Я представила Киллиана в моих руках, сломленного и ушедшего. Это не его вина… он не виноват. Но я винил его. Я был плохим братом.
Я моргнул в комнате, чувствуя, что теперь вижу все по-другому. Саванна подошла ко мне, и я свернулся калачиком у нее на коленях, крепко обняв ее за талию. Я хотел быть уверен, что она тоже не сможет оставить меня. Я услышал легкое дуновение ее собственной печали. Никогда в жизни я не был более благодарен за человеческую любовь и поддержку, чем тогда.
— Я дам тебе несколько минут наедине, — сказал Лео, явно обращаясь к Саванне. «Я скоро вернусь. Позови, если я понадоблюсь.
— Спасибо, — сказала она тихо. Я услышал, как он вышел из комнаты, и еще крепче прижал Саванну.

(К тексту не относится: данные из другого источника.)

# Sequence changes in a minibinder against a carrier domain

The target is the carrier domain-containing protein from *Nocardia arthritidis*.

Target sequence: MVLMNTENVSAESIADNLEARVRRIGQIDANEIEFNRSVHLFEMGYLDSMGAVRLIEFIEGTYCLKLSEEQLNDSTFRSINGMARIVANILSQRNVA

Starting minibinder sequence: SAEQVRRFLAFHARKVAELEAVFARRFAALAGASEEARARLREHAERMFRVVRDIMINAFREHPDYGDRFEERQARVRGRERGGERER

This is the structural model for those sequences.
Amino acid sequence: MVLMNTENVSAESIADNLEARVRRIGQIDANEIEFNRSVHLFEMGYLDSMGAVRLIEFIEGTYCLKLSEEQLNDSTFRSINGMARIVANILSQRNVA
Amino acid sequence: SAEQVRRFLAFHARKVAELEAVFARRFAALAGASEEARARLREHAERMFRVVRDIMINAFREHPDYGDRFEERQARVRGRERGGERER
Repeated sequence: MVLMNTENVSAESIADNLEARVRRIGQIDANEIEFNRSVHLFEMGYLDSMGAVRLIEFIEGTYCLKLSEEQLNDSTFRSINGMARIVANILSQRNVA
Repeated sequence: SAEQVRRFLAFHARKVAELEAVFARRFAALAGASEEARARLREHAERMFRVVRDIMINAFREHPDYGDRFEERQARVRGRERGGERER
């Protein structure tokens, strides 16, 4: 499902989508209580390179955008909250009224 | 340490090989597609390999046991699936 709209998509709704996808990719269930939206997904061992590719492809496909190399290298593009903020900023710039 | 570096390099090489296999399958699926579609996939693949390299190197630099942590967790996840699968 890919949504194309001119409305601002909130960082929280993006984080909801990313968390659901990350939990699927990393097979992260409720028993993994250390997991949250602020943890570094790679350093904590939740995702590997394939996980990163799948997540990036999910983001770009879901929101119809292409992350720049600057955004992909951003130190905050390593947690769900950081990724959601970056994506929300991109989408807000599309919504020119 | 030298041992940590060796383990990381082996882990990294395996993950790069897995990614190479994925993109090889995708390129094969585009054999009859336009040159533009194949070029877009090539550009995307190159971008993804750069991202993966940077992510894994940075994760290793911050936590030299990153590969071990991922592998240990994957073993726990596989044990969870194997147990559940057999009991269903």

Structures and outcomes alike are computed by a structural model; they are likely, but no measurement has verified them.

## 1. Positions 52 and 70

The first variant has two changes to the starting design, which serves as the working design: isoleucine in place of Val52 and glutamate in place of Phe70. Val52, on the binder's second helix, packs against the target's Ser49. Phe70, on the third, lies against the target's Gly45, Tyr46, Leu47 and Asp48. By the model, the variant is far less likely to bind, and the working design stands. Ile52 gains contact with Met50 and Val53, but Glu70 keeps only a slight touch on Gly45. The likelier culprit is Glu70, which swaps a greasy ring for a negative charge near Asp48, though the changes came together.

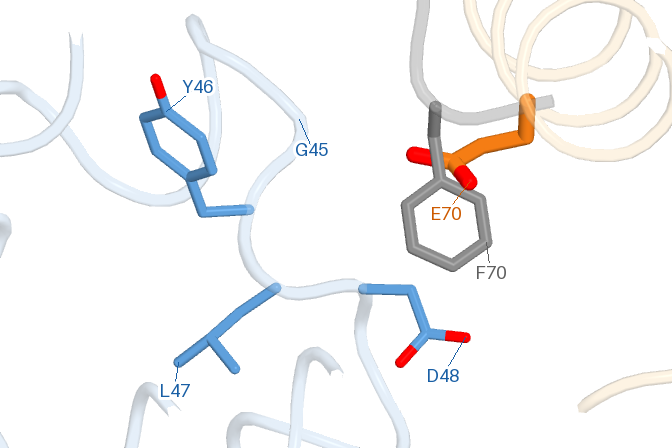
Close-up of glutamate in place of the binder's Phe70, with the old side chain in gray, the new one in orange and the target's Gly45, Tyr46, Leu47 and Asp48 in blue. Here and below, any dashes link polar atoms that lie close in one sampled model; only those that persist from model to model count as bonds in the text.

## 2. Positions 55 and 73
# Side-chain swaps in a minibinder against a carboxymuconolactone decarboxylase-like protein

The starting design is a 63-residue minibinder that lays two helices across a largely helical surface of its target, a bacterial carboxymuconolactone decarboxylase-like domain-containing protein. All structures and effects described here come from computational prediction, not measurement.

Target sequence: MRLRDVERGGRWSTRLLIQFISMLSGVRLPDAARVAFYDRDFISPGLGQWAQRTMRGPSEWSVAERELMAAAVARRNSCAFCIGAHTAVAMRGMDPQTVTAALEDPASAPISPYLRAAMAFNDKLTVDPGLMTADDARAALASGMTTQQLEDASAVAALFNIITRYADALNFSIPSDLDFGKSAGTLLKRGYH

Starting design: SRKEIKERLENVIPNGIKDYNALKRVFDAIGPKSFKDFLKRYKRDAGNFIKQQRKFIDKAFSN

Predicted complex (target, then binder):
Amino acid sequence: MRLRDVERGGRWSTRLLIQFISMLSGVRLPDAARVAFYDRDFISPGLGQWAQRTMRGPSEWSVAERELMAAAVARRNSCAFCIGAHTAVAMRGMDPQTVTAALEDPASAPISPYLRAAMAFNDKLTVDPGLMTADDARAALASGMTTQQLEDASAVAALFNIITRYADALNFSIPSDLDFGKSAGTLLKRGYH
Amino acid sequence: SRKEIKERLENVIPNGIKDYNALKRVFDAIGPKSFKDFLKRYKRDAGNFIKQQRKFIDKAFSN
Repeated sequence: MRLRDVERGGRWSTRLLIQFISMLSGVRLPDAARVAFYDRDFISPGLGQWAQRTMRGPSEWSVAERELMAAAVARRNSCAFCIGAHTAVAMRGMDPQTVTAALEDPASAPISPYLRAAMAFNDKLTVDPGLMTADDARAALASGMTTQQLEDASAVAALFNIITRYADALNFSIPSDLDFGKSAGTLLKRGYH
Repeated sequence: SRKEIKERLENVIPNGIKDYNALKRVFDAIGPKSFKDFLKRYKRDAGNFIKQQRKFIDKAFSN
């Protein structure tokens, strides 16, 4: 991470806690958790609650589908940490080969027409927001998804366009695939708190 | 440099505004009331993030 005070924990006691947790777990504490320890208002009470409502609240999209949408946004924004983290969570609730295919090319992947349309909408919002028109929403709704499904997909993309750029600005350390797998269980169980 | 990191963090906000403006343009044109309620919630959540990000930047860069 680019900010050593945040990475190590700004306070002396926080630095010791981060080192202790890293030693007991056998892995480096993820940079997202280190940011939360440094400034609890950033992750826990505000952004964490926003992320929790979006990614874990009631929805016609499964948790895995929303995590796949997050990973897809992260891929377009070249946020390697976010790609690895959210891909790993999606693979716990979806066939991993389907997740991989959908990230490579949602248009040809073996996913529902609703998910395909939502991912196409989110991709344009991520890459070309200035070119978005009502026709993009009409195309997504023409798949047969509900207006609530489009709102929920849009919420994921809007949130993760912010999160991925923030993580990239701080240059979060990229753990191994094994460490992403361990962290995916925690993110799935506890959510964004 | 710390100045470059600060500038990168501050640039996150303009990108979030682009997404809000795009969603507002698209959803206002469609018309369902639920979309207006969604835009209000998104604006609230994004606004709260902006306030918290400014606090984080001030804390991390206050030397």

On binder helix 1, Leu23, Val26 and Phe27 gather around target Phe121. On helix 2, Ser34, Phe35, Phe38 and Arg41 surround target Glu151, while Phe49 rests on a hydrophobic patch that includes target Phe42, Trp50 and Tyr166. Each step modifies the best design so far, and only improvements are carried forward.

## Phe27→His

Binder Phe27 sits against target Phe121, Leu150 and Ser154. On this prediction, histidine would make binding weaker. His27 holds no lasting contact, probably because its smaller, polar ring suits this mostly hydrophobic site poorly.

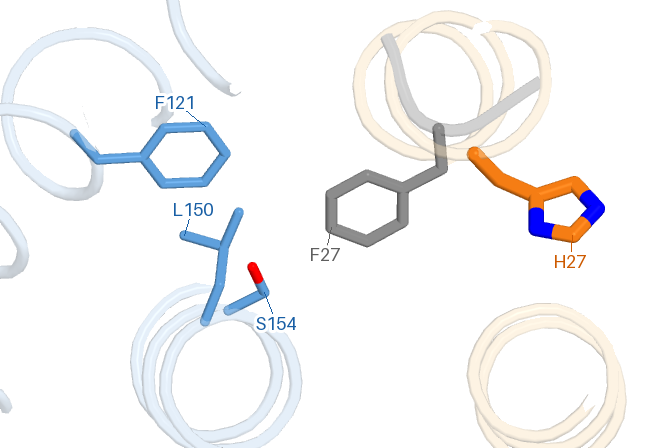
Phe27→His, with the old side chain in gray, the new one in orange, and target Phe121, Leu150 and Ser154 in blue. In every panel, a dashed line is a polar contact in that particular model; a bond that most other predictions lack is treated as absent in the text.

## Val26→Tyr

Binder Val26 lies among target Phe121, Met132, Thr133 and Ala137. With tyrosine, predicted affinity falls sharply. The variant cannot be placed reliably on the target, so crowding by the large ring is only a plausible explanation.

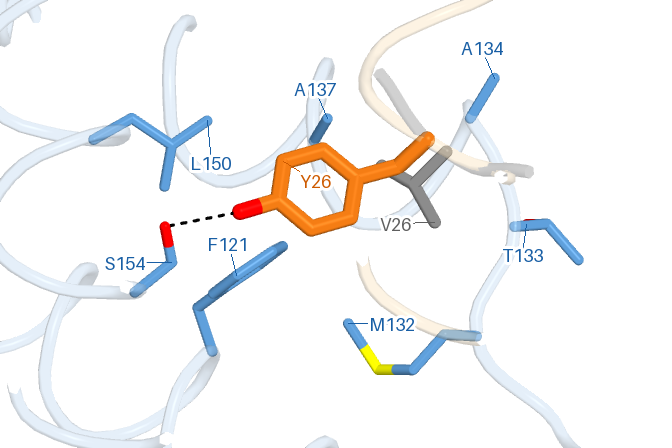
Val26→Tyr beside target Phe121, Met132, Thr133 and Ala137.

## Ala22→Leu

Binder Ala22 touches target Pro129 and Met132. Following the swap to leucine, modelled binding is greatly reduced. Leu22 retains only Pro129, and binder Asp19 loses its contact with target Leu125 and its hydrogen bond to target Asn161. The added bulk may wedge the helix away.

При вдохе у меня болела грудь, а конечности казались свинцовыми. Я взглянул на Саванну и встретился с ее грустными голубыми глазами. — Я люблю тебя, Персик, — прохрипела я. — Мне… мне так жаль… — сказал я, не чувствуя ничего, кроме вины за то, что положил все это к ее ногам.
Саванна сдвинулась с кровати и легла рядом со мной. — Я люблю тебя, — сказала она и откинула мои волосы с лица. «Не о чем сожалеть». На ее красивом лице было написано беспокойство. Забота обо мне.
«Он ушел, Сав», — сказала я, и впервые за год я действительно позволила этому факту укорениться во мне. Ощущение было такое, словно меня хлестали тысячей лезвий. Но я впустил это. Наконец. Все это. Все. Каждая унция боли.
— Я знаю, — прошептала Саванна. Я чувствовал печаль в ее голосе и прикосновениях.
«Я никогда больше его не увижу и не заговорю с ним».
"Я знаю." Саванна позволила слезам течь по ее щекам.
— Что… что, если он не в лучшем месте? Моё сердце сжалось от этой мысли. Что, если он никогда не доберется туда, куда мы идем?
«Он спокоен», — убежденно сказала Саванна. По ее голосу я услышал, что она в это поверила.
— Больно, — сказал я и пропустил свои пальцы в ее. Я дважды сжал ее руку. Наш знак того, что я падаю. Но я знал, что на этот раз мне придется. Я должен был это почувствовать. Мне пришлось впустить настоящее горе, чтобы поправиться.